● **WORK TO BE COMPLETED**
Whenever a line in the records below holds the string "minibinder", copy it out.

● **STORED DATA**
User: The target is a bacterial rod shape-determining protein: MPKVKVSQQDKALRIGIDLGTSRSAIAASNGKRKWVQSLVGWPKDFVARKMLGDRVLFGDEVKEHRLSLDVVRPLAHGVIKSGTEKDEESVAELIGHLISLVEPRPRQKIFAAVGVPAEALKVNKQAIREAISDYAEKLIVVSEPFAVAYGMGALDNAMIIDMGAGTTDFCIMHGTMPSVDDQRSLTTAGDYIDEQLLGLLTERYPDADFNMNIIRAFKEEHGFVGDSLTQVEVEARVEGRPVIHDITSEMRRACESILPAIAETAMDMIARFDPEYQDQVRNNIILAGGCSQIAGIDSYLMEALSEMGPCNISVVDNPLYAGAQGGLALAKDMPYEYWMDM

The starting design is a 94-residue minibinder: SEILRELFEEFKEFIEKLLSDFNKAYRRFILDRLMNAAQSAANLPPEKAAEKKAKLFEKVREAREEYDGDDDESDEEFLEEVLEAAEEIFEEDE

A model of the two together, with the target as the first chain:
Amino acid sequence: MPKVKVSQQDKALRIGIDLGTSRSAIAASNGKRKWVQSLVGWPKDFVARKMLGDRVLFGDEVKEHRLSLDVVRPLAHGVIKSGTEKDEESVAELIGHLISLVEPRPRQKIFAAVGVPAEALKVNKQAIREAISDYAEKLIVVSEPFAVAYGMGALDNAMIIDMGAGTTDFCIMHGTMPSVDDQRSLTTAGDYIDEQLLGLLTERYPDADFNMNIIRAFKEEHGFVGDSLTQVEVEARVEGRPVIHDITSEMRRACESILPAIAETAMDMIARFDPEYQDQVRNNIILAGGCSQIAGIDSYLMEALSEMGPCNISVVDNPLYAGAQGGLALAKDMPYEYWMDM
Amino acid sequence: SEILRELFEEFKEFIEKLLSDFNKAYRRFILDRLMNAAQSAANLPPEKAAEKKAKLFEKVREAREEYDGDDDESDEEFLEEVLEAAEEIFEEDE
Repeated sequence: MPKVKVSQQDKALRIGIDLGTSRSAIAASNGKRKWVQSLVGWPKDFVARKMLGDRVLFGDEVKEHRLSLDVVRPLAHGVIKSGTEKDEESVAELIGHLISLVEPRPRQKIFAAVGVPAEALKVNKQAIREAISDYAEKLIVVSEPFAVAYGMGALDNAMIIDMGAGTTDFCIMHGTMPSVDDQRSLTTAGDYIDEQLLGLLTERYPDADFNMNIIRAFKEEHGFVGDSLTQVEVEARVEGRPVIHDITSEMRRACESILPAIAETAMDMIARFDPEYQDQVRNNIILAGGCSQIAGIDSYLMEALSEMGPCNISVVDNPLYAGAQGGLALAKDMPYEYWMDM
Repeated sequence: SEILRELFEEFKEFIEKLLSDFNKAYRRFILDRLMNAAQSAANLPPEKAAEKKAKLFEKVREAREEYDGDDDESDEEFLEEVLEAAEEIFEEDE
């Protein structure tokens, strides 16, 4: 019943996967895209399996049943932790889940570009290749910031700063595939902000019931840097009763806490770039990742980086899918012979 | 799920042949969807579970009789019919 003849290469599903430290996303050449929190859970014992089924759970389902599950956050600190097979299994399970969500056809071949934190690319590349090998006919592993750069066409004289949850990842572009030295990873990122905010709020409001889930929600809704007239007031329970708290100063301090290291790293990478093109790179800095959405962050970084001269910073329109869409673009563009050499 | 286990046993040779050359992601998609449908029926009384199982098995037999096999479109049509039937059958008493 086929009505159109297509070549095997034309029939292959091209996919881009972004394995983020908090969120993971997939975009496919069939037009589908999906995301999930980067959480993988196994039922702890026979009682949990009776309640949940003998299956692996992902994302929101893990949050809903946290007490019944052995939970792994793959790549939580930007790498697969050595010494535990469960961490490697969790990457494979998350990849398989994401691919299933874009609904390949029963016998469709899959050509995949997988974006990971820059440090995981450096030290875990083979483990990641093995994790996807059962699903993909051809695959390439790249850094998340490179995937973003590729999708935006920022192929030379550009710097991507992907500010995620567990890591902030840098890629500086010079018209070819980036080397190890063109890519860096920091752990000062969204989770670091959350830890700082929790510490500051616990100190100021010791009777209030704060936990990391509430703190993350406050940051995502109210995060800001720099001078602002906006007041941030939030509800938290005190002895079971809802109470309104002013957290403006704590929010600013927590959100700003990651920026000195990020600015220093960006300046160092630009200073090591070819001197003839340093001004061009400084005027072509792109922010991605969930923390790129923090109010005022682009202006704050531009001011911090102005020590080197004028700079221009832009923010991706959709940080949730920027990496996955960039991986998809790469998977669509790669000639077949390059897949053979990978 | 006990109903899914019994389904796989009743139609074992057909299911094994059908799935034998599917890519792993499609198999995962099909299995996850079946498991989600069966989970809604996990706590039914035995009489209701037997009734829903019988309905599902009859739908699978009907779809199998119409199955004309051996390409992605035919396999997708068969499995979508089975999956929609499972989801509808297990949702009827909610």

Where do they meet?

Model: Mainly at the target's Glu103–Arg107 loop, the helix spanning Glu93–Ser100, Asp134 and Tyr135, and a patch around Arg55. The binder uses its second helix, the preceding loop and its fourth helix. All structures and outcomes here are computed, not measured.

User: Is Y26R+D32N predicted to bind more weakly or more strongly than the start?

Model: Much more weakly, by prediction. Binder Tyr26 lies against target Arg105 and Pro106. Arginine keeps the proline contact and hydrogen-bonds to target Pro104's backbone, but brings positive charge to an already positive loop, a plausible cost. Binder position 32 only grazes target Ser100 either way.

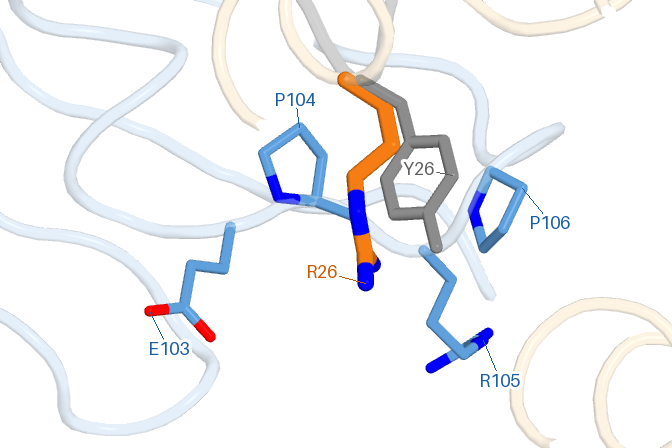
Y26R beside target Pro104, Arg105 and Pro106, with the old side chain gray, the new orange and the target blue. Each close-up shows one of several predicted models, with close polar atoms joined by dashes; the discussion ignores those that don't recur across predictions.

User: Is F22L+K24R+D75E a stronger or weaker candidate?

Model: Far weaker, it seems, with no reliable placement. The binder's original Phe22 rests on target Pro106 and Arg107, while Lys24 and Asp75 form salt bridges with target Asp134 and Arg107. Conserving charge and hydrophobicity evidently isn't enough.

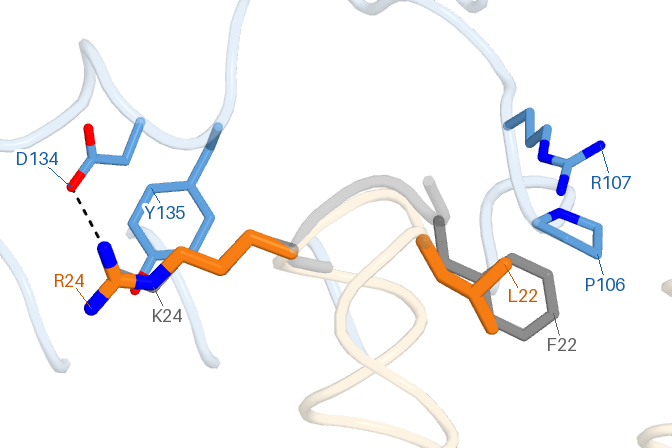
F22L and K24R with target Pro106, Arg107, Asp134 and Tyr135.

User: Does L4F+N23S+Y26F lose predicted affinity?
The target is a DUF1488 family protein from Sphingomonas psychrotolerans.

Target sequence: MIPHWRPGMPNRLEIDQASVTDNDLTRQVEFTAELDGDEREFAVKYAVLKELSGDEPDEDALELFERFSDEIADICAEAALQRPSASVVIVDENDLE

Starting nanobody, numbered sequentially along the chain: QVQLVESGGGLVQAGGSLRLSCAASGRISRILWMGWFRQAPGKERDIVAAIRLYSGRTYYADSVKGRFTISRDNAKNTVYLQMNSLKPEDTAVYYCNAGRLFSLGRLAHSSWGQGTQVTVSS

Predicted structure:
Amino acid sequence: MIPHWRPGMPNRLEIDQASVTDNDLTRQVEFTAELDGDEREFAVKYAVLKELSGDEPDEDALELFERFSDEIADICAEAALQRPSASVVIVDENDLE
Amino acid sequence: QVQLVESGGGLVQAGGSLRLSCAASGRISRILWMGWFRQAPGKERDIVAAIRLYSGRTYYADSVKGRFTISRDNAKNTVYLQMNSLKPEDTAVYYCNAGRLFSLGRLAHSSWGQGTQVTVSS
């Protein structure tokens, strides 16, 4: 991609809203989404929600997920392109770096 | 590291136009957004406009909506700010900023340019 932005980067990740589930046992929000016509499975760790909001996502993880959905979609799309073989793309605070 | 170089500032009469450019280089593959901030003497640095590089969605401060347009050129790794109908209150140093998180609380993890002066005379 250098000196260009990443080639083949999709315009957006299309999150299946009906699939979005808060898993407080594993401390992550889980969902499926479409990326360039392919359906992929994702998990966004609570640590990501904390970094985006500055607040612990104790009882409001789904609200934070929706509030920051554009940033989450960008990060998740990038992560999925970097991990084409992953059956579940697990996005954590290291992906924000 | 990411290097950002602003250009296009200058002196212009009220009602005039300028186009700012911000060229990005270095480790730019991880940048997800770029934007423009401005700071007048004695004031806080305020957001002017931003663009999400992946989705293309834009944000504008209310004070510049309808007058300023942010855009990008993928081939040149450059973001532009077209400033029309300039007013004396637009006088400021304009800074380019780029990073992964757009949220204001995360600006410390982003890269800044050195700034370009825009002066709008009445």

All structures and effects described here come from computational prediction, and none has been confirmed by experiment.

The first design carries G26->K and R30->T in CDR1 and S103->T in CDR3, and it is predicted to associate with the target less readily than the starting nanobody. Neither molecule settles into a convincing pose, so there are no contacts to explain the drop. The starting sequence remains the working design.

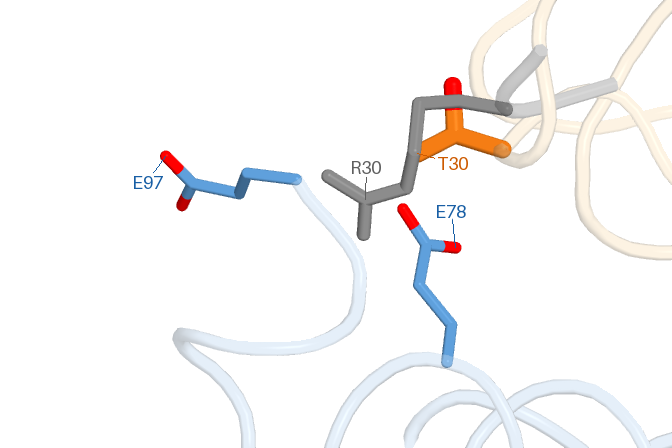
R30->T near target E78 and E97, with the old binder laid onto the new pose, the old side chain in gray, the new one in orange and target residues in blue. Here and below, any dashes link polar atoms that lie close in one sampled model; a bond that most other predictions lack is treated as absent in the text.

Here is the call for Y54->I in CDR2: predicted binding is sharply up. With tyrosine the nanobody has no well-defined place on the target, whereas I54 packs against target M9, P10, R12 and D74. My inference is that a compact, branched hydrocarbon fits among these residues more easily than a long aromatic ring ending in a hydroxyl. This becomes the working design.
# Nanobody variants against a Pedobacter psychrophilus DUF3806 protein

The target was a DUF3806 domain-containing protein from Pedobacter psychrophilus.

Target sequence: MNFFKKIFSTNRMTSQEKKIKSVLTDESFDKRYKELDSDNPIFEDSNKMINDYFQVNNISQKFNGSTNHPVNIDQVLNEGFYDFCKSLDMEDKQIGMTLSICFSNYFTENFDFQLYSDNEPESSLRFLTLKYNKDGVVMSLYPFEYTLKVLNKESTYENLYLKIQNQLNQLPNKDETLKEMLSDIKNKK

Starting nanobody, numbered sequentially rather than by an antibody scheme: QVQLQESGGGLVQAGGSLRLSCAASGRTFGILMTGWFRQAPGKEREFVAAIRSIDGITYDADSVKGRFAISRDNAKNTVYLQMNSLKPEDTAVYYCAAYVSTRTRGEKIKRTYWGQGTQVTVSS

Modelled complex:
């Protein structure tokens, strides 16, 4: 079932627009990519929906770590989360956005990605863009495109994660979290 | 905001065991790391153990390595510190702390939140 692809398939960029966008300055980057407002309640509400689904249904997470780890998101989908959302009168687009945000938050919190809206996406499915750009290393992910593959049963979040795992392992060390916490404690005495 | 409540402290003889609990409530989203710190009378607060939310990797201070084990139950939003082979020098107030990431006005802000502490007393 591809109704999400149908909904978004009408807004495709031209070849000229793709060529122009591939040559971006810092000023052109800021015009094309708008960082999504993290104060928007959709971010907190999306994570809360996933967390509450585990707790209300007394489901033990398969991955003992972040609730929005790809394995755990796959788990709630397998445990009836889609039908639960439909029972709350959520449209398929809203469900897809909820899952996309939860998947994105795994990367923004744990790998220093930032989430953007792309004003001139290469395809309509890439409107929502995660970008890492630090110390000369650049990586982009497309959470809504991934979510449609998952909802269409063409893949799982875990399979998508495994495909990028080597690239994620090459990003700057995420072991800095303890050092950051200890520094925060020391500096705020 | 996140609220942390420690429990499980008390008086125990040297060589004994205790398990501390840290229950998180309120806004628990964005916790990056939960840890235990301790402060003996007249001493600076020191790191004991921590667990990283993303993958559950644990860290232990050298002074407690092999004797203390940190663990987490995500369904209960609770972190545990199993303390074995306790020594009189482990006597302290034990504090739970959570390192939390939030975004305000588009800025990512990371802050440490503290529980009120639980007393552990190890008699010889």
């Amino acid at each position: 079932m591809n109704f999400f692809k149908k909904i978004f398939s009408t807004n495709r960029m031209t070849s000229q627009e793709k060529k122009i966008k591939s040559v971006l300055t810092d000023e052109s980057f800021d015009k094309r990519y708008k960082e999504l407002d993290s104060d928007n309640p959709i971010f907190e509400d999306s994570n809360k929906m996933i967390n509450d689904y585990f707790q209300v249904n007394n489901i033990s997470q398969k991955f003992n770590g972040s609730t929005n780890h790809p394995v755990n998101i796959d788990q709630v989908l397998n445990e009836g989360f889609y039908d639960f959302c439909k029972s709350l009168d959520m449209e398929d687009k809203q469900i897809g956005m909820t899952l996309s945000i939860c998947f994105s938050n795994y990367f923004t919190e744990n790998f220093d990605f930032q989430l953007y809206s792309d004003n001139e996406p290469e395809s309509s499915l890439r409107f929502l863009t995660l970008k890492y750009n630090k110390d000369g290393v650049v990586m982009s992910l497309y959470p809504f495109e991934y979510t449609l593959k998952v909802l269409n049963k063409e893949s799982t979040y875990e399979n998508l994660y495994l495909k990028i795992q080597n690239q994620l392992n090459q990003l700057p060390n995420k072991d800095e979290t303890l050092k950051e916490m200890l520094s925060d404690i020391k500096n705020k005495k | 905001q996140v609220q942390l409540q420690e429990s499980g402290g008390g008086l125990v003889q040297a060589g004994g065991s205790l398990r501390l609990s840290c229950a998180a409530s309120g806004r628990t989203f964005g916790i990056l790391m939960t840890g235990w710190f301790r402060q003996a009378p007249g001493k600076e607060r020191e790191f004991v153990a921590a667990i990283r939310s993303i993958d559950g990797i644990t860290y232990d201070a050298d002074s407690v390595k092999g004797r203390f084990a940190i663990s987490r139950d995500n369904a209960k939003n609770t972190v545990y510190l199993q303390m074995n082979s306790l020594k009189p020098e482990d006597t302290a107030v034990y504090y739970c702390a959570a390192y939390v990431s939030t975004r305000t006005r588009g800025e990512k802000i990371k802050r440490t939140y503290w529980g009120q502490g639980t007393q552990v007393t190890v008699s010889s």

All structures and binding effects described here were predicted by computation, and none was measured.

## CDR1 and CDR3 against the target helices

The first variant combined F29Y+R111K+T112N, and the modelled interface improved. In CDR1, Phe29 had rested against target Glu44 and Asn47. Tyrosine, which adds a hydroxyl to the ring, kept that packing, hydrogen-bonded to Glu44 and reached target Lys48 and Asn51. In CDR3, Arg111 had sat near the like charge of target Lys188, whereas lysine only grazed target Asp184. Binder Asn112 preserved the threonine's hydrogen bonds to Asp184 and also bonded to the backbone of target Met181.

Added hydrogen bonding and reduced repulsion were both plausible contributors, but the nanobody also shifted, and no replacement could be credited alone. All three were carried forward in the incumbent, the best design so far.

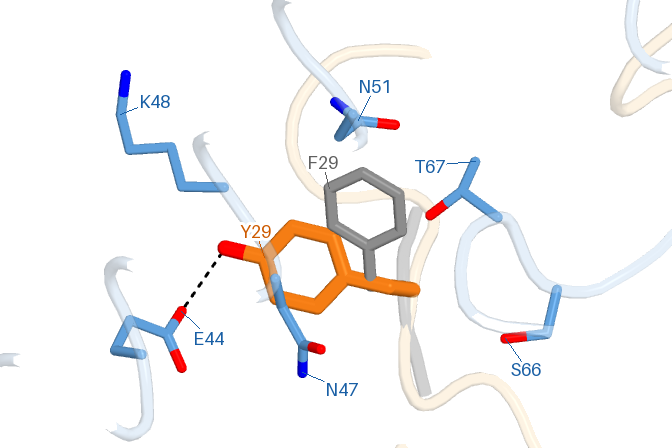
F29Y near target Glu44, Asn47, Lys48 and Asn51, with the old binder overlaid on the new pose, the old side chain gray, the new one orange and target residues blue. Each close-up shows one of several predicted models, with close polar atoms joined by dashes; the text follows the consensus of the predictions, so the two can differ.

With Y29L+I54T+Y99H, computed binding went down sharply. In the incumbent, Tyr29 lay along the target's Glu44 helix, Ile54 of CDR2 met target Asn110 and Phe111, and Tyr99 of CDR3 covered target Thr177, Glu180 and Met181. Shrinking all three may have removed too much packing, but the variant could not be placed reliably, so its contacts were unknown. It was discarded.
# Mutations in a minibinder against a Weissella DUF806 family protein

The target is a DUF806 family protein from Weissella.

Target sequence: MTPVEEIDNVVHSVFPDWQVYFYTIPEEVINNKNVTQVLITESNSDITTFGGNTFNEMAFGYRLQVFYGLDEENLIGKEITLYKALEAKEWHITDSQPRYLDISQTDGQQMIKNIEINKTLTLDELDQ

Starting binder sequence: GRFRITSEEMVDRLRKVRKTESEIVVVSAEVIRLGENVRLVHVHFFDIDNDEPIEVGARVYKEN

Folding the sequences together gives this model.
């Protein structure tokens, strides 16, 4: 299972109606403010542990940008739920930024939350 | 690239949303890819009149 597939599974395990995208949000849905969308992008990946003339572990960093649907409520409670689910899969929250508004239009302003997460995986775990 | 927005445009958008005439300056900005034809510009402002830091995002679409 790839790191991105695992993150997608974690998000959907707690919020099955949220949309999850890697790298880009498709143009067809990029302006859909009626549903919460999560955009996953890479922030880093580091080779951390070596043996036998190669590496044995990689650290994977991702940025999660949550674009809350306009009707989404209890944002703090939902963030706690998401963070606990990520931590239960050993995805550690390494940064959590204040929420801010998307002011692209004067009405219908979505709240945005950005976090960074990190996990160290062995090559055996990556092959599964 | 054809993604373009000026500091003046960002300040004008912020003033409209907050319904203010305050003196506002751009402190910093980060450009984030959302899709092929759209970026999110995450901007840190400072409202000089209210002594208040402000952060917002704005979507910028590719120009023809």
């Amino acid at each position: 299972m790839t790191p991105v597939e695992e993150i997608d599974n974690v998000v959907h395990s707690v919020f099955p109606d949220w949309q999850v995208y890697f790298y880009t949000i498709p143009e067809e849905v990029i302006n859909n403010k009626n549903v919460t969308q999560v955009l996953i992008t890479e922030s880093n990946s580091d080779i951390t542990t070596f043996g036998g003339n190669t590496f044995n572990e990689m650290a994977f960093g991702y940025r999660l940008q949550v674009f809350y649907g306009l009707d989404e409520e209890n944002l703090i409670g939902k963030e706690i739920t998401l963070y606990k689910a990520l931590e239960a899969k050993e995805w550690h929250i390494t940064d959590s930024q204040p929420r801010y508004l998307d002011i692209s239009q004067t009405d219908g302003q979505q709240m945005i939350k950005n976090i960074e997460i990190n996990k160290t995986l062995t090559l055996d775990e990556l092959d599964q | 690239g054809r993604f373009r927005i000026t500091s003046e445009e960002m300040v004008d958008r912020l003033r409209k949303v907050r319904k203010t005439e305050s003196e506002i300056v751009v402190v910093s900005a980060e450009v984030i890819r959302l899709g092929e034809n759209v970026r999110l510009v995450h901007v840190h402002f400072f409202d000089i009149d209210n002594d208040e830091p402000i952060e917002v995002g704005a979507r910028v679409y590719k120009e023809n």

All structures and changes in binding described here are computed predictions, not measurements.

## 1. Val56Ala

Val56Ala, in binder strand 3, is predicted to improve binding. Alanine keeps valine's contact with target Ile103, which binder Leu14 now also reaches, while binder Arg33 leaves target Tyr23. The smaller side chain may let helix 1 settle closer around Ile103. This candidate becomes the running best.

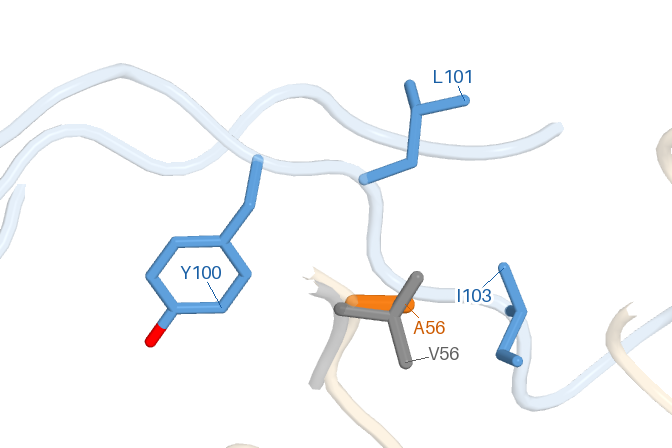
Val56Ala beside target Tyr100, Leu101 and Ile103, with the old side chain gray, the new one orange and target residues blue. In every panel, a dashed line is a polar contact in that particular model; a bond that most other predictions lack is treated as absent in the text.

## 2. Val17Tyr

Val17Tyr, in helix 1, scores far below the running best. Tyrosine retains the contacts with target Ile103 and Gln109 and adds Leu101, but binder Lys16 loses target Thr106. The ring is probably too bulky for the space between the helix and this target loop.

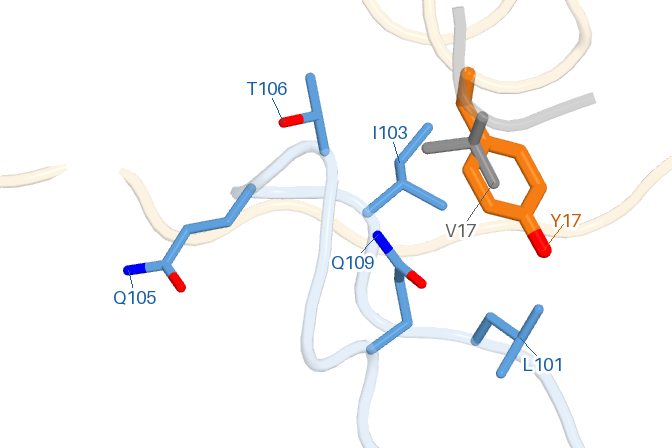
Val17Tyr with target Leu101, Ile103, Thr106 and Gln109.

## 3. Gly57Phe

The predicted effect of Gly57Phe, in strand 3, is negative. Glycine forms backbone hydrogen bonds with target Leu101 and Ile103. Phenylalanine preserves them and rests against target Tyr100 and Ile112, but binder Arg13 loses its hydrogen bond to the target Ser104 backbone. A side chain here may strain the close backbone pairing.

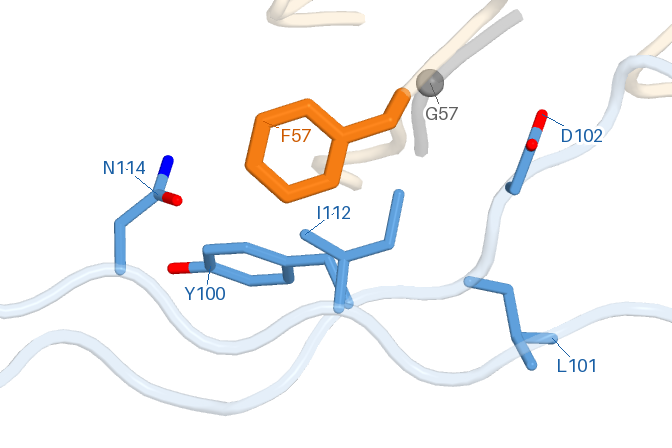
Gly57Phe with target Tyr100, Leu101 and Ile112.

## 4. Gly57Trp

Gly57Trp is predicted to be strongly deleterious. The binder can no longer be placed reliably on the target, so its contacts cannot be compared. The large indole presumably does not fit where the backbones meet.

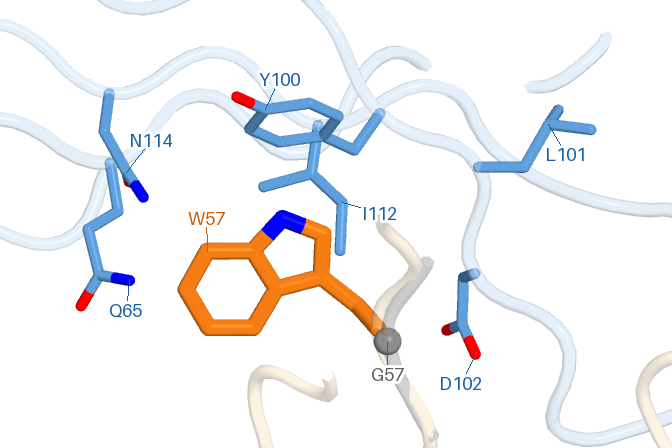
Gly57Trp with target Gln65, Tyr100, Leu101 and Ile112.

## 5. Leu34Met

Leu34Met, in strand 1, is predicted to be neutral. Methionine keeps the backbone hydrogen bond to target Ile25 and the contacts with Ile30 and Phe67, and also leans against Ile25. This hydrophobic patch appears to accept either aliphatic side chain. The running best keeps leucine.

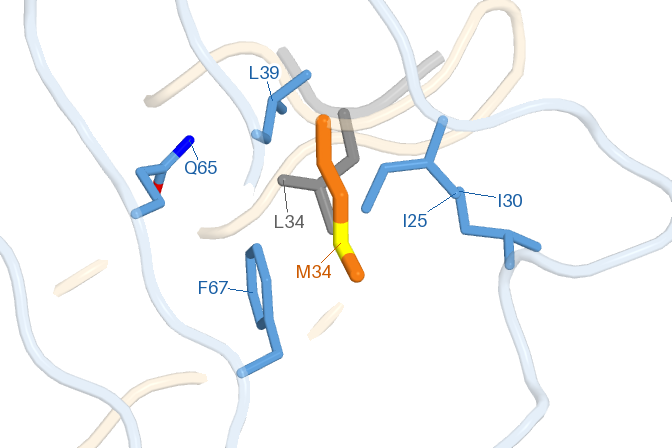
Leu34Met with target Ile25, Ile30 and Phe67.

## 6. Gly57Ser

● **RESPONSE**
The starting design is a 94-residue minibinder: SEILRELFEEFKEFIEKLLSDFNKAYRRFILDRLMNAAQSAANLPPEKAAEKKAKLFEKVREAREEYDGDDDESDEEFLEEVLEAAEEIFEEDE
# Mutations in a minibinder against a Weissella DUF806 family protein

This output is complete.